[[ GIVEN DATA open ]]

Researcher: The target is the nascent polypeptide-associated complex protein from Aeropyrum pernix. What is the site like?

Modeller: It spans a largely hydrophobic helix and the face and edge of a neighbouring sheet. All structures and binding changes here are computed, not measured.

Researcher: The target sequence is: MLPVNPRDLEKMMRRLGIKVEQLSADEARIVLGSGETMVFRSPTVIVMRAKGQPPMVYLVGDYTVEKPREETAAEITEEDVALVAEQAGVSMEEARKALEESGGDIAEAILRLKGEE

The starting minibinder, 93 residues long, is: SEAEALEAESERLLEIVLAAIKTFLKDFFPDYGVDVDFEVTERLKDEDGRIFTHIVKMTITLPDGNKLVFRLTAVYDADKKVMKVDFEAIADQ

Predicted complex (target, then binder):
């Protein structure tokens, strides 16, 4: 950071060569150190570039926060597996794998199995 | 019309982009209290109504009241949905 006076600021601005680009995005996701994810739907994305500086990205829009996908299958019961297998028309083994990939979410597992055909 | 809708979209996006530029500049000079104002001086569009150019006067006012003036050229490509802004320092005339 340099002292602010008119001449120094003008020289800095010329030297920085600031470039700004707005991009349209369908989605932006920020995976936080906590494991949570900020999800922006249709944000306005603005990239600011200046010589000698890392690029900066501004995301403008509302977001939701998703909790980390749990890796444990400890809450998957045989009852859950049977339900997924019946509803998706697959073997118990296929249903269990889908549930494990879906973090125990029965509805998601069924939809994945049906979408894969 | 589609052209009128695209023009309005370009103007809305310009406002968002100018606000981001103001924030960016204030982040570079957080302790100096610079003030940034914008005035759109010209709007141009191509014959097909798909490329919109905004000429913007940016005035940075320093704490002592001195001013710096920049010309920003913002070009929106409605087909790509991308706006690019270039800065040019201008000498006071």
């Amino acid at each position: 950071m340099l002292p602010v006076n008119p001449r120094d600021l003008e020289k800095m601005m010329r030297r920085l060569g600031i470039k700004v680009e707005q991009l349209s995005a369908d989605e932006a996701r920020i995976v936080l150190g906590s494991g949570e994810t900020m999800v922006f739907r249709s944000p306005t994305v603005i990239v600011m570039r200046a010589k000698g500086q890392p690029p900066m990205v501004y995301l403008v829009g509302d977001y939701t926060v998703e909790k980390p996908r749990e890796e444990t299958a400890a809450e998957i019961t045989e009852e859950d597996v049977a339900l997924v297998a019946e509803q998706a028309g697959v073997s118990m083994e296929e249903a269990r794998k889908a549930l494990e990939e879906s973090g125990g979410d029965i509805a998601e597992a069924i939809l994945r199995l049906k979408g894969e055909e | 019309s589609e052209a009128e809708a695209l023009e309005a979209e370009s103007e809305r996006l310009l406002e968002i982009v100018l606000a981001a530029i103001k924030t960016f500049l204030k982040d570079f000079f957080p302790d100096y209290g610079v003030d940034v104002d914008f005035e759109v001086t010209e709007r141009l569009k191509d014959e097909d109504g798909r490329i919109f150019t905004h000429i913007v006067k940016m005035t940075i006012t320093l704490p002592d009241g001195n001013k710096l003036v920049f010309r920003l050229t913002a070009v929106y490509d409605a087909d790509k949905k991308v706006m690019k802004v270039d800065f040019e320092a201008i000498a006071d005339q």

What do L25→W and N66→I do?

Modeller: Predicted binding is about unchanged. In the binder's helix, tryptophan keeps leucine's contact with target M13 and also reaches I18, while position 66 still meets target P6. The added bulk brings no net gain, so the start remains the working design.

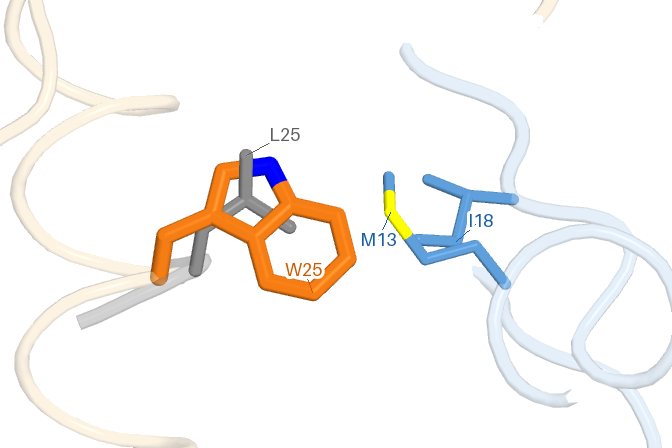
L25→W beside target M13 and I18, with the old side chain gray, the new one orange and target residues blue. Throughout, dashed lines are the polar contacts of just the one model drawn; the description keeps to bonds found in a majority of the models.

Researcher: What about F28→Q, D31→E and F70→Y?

[[ GIVEN DATA closed ]]

PROBLEM DESCRIPTION: Check the lines above and copy each one that includes "What".

EXERCISE RESULT:
Researcher: The target is the nascent polypeptide-associated complex protein from Aeropyrum pernix. What is the site like?
What do L25→W and N66→I do?
Researcher: What about F28→Q, D31→E and F70→Y?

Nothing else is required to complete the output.